> **Task instructions**: Could you retype the records word for word but without any pictures?

> **Supplied information**:

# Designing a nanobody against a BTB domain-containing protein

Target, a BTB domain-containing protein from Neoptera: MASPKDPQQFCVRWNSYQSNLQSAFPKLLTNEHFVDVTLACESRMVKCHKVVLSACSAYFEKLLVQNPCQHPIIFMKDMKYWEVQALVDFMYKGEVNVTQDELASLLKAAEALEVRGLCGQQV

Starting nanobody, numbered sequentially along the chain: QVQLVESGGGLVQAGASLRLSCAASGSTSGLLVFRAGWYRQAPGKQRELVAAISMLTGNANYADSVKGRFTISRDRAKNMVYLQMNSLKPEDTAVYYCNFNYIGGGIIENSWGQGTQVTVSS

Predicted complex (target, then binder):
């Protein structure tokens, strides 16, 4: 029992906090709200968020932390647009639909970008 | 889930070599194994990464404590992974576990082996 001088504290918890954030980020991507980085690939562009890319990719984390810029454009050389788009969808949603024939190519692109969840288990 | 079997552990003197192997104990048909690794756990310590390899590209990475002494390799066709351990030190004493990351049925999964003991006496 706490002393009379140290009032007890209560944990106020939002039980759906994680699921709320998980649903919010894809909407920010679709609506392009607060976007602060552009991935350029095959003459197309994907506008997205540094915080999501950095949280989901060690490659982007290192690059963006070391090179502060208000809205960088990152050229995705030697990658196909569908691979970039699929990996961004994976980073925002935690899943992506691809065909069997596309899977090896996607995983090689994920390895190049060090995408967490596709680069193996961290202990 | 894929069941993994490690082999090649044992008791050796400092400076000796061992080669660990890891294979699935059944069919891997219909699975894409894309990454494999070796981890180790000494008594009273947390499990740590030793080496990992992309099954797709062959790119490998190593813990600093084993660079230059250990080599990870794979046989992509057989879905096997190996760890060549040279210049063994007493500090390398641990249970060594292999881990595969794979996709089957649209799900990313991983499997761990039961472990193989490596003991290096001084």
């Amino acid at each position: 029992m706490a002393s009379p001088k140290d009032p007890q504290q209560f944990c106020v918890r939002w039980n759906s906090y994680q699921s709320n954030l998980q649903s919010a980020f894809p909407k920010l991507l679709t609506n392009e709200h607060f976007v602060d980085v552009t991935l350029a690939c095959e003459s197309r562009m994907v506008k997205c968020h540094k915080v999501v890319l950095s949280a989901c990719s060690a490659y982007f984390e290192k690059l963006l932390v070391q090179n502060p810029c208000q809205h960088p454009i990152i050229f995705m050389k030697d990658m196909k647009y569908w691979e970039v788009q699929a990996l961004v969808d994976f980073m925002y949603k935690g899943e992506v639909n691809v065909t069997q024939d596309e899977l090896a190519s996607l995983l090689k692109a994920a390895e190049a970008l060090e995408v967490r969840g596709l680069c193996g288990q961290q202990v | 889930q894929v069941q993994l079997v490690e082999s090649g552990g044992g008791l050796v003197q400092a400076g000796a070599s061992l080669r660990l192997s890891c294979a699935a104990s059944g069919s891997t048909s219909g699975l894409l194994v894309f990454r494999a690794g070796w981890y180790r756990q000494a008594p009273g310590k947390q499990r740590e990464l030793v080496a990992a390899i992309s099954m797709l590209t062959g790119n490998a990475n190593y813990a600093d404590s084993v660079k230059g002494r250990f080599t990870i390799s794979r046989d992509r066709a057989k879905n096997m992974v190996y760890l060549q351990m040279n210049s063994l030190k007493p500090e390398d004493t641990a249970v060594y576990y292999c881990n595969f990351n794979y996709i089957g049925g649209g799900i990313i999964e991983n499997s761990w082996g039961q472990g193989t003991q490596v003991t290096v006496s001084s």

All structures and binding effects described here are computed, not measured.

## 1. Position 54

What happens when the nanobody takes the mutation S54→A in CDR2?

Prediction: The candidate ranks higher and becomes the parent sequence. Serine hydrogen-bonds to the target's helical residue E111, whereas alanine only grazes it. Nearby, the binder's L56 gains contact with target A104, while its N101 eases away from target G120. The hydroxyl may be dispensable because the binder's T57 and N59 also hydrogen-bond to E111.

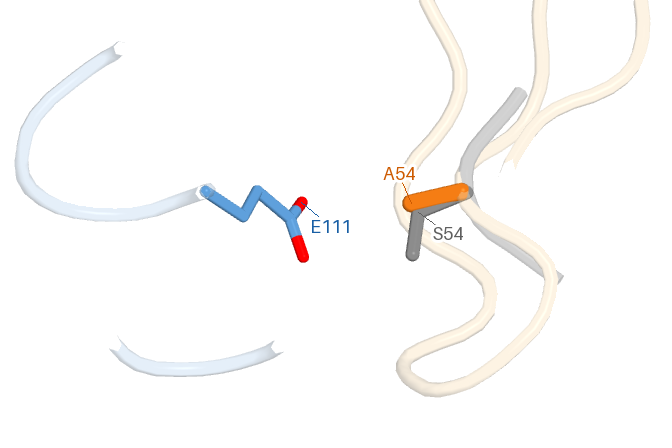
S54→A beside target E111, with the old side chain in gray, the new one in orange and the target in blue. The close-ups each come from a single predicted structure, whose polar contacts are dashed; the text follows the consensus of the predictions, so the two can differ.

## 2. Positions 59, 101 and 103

> **Written answer**:
# Designing a nanobody against a BTB domain-containing protein

Target, a BTB domain-containing protein from Neoptera: MASPKDPQQFCVRWNSYQSNLQSAFPKLLTNEHFVDVTLACESRMVKCHKVVLSACSAYFEKLLVQNPCQHPIIFMKDMKYWEVQALVDFMYKGEVNVTQDELASLLKAAEALEVRGLCGQQV

Starting nanobody, numbered sequentially along the chain: QVQLVESGGGLVQAGASLRLSCAASGSTSGLLVFRAGWYRQAPGKQRELVAAISMLTGNANYADSVKGRFTISRDRAKNMVYLQMNSLKPEDTAVYYCNFNYIGGGIIENSWGQGTQVTVSS

Predicted complex (target, then binder):
């Protein structure tokens, strides 16, 4: 029992906090709200968020932390647009639909970008 | 889930070599194994990464404590992974576990082996 001088504290918890954030980020991507980085690939562009890319990719984390810029454009050389788009969808949603024939190519692109969840288990 | 079997552990003197192997104990048909690794756990310590390899590209990475002494390799066709351990030190004493990351049925999964003991006496 706490002393009379140290009032007890209560944990106020939002039980759906994680699921709320998980649903919010894809909407920010679709609506392009607060976007602060552009991935350029095959003459197309994907506008997205540094915080999501950095949280989901060690490659982007290192690059963006070391090179502060208000809205960088990152050229995705030697990658196909569908691979970039699929990996961004994976980073925002935690899943992506691809065909069997596309899977090896996607995983090689994920390895190049060090995408967490596709680069193996961290202990 | 894929069941993994490690082999090649044992008791050796400092400076000796061992080669660990890891294979699935059944069919891997219909699975894409894309990454494999070796981890180790000494008594009273947390499990740590030793080496990992992309099954797709062959790119490998190593813990600093084993660079230059250990080599990870794979046989992509057989879905096997190996760890060549040279210049063994007493500090390398641990249970060594292999881990595969794979996709089957649209799900990313991983499997761990039961472990193989490596003991290096001084």
């Amino acid at each position: 029992m706490a002393s009379p001088k140290d009032p007890q504290q209560f944990c106020v918890r939002w039980n759906s906090y994680q699921s709320n954030l998980q649903s919010a980020f894809p909407k920010l991507l679709t609506n392009e709200h607060f976007v602060d980085v552009t991935l350029a690939c095959e003459s197309r562009m994907v506008k997205c968020h540094k915080v999501v890319l950095s949280a989901c990719s060690a490659y982007f984390e290192k690059l963006l932390v070391q090179n502060p810029c208000q809205h960088p454009i990152i050229f995705m050389k030697d990658m196909k647009y569908w691979e970039v788009q699929a990996l961004v969808d994976f980073m925002y949603k935690g899943e992506v639909n691809v065909t069997q024939d596309e899977l090896a190519s996607l995983l090689k692109a994920a390895e190049a970008l060090e995408v967490r969840g596709l680069c193996g288990q961290q202990v | 889930q894929v069941q993994l079997v490690e082999s090649g552990g044992g008791l050796v003197q400092a400076g000796a070599s061992l080669r660990l192997s890891c294979a699935a104990s059944g069919s891997t048909s219909g699975l894409l194994v894309f990454r494999a690794g070796w981890y180790r756990q000494a008594p009273g310590k947390q499990r740590e990464l030793v080496a990992a390899i992309s099954m797709l590209t062959g790119n490998a990475n190593y813990a600093d404590s084993v660079k230059g002494r250990f080599t990870i390799s794979r046989d992509r066709a057989k879905n096997m992974v190996y760890l060549q351990m040279n210049s063994l030190k007493p500090e390398d004493t641990a249970v060594y576990y292999c881990n595969f990351n794979y996709i089957g049925g649209g799900i990313i999964e991983n499997s761990w082996g039961q472990g193989t003991q490596v003991t290096v006496s001084s």

All structures and binding effects described here are computed, not measured.

## 1. Position 54

What happens when the nanobody takes the mutation S54→A in CDR2?

Prediction: The candidate ranks higher and becomes the parent sequence. Serine hydrogen-bonds to the target's helical residue E111, whereas alanine only grazes it. Nearby, the binder's L56 gains contact with target A104, while its N101 eases away from target G120. The hydroxyl may be dispensable because the binder's T57 and N59 also hydrogen-bond to E111.

S54→A beside target E111, with the old side chain in gray, the new one in orange and the target in blue. The close-ups each come from a single predicted structure, whose polar contacts are dashed; the text follows the consensus of the predictions, so the two can differ.

## 2. Positions 59, 101 and 103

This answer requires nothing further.